Work to complete:
All lines holding the word "pterin" should be located in the records and copied.

Records to use:
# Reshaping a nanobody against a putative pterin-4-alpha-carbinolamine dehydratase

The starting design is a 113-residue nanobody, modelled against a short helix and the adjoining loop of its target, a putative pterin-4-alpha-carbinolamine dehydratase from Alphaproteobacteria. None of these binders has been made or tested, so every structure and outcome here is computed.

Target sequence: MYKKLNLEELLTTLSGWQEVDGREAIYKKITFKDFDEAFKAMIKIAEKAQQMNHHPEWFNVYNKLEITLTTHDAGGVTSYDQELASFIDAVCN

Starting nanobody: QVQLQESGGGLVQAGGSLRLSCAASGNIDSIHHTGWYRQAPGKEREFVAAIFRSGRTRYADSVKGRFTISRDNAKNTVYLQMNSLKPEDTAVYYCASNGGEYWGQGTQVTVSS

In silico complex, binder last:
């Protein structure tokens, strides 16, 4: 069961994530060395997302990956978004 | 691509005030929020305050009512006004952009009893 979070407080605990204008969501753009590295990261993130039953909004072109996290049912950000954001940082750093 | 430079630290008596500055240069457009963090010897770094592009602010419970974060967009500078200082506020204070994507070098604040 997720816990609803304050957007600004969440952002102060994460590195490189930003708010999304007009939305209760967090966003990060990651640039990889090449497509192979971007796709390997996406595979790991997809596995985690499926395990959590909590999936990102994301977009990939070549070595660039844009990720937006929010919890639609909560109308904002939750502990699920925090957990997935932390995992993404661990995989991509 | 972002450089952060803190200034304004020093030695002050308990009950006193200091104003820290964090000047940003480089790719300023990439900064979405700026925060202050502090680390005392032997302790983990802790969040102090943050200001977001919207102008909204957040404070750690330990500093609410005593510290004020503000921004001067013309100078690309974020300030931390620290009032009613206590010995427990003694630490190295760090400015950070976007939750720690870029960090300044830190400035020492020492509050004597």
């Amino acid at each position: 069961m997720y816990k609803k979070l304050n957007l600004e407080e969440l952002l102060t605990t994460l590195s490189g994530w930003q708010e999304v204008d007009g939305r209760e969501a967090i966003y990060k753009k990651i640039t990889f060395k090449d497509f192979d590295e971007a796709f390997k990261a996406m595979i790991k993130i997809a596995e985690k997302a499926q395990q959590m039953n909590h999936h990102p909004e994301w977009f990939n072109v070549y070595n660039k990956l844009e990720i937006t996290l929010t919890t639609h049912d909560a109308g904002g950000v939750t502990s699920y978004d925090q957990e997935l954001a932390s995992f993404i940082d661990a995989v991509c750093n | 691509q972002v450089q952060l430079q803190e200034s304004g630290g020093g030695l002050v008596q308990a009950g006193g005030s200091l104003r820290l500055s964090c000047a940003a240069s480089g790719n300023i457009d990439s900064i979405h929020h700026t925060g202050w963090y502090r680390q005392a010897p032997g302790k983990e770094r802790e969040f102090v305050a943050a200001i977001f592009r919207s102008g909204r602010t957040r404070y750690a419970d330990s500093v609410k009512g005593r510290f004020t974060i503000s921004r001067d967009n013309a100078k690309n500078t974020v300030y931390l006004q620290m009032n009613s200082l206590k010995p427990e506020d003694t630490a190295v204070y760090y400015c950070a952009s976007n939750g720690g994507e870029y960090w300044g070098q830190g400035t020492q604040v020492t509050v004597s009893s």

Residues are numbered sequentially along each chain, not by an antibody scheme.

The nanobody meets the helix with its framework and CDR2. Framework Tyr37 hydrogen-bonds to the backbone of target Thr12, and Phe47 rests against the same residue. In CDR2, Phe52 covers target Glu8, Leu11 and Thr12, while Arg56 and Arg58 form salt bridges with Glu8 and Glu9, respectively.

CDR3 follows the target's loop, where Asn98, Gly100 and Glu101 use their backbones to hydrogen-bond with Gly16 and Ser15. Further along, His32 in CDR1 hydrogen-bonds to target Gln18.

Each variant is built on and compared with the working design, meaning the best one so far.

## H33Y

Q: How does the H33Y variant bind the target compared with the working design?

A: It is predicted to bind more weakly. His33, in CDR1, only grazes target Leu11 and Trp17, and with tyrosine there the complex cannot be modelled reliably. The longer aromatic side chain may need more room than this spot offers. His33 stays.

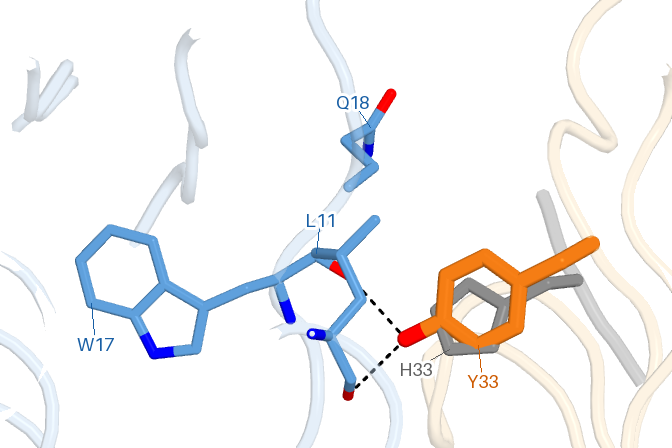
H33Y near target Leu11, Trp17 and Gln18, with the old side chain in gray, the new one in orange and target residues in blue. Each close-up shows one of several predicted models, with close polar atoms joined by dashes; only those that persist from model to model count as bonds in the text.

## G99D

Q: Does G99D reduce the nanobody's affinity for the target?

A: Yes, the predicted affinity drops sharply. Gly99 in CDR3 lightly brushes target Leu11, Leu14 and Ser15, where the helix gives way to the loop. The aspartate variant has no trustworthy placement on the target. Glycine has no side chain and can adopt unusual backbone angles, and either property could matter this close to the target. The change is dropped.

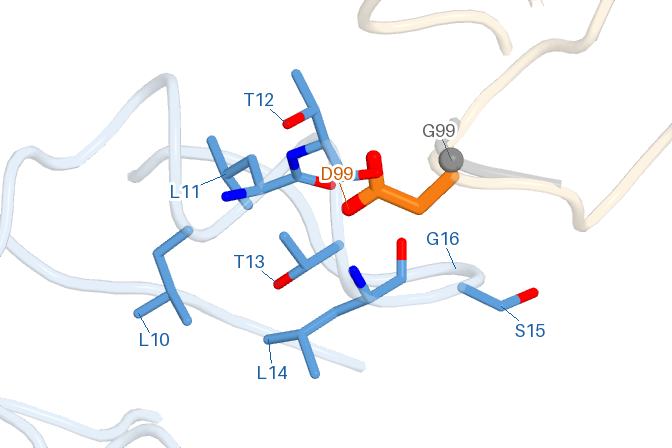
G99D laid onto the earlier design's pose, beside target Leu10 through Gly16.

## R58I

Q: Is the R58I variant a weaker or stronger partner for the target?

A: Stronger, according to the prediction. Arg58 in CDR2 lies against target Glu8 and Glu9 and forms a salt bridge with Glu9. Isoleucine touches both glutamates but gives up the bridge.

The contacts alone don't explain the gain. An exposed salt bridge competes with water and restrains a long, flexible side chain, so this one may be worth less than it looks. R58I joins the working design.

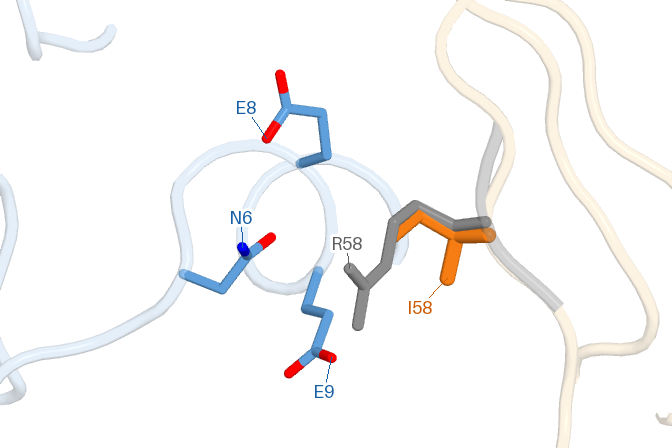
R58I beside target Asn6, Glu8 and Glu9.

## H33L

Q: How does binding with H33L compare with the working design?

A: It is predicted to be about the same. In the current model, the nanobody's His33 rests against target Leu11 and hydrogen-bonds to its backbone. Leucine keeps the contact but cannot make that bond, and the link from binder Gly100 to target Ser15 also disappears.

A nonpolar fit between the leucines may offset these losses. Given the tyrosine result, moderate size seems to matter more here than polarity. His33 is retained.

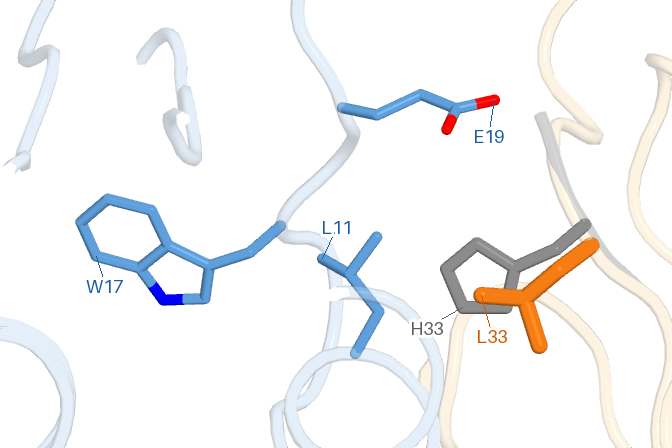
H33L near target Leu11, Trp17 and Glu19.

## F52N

Result of this exercise:
# Reshaping a nanobody against a putative pterin-4-alpha-carbinolamine dehydratase
The starting design is a 113-residue nanobody, modelled against a short helix and the adjoining loop of its target, a putative pterin-4-alpha-carbinolamine dehydratase from Alphaproteobacteria. None of these binders has been made or tested, so every structure and outcome here is computed.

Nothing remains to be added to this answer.